··· The data

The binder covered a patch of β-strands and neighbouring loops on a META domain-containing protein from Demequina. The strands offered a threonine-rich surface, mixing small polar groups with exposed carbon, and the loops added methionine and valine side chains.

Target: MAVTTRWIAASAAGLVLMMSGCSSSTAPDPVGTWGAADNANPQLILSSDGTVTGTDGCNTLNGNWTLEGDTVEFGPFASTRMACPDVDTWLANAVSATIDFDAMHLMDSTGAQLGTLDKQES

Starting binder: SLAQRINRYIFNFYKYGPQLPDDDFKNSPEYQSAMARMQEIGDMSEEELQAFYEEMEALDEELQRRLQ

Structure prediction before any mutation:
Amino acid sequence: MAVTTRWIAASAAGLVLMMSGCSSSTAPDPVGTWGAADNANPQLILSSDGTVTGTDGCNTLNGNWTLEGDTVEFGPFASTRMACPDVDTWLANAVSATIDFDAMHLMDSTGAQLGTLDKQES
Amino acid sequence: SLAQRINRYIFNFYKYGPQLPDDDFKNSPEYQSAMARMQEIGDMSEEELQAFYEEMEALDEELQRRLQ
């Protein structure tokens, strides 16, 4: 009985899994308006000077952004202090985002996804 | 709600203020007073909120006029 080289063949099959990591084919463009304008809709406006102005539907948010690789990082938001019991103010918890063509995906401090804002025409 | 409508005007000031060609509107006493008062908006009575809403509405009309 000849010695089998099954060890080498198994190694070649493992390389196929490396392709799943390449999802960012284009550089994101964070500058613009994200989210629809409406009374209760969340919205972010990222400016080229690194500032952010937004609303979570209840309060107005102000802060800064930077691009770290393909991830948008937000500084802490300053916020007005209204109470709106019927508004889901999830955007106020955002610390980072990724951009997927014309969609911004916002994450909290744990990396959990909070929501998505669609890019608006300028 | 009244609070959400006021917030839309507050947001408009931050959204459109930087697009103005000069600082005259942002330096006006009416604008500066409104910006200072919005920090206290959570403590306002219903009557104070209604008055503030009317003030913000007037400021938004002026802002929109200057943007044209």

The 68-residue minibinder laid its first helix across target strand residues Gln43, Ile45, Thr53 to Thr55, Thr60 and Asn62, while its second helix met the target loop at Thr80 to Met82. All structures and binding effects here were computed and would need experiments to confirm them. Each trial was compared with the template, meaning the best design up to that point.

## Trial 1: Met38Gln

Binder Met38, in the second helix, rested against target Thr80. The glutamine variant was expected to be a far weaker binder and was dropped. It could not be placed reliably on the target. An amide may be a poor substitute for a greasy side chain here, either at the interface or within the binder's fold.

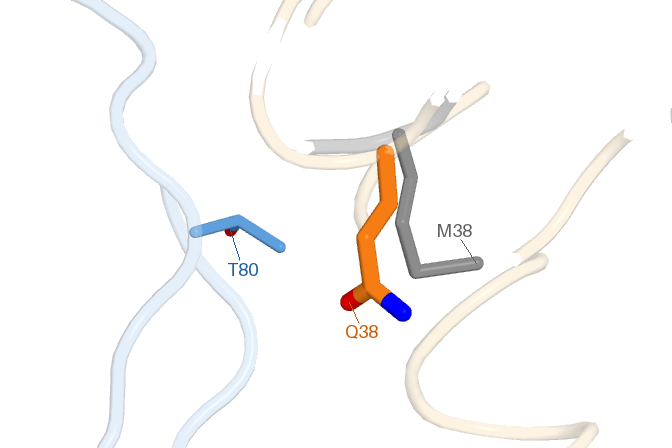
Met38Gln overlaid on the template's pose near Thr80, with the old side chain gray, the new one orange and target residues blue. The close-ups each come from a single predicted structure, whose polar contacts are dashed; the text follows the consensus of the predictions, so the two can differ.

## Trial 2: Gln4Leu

······

| Problem statement |
Reproduce, word for word, the lines from the one containing "## Trial 1: Met38Gln" to the end of the material, both ends included. No picture is copied.

| Output of the exercise |
## Trial 1: Met38Gln

Binder Met38, in the second helix, rested against target Thr80. The glutamine variant was expected to be a far weaker binder and was dropped. It could not be placed reliably on the target. An amide may be a poor substitute for a greasy side chain here, either at the interface or within the binder's fold.

Met38Gln overlaid on the template's pose near Thr80, with the old side chain gray, the new one orange and target residues blue. The close-ups each come from a single predicted structure, whose polar contacts are dashed; the text follows the consensus of the predictions, so the two can differ.

## Trial 2: Gln4Leu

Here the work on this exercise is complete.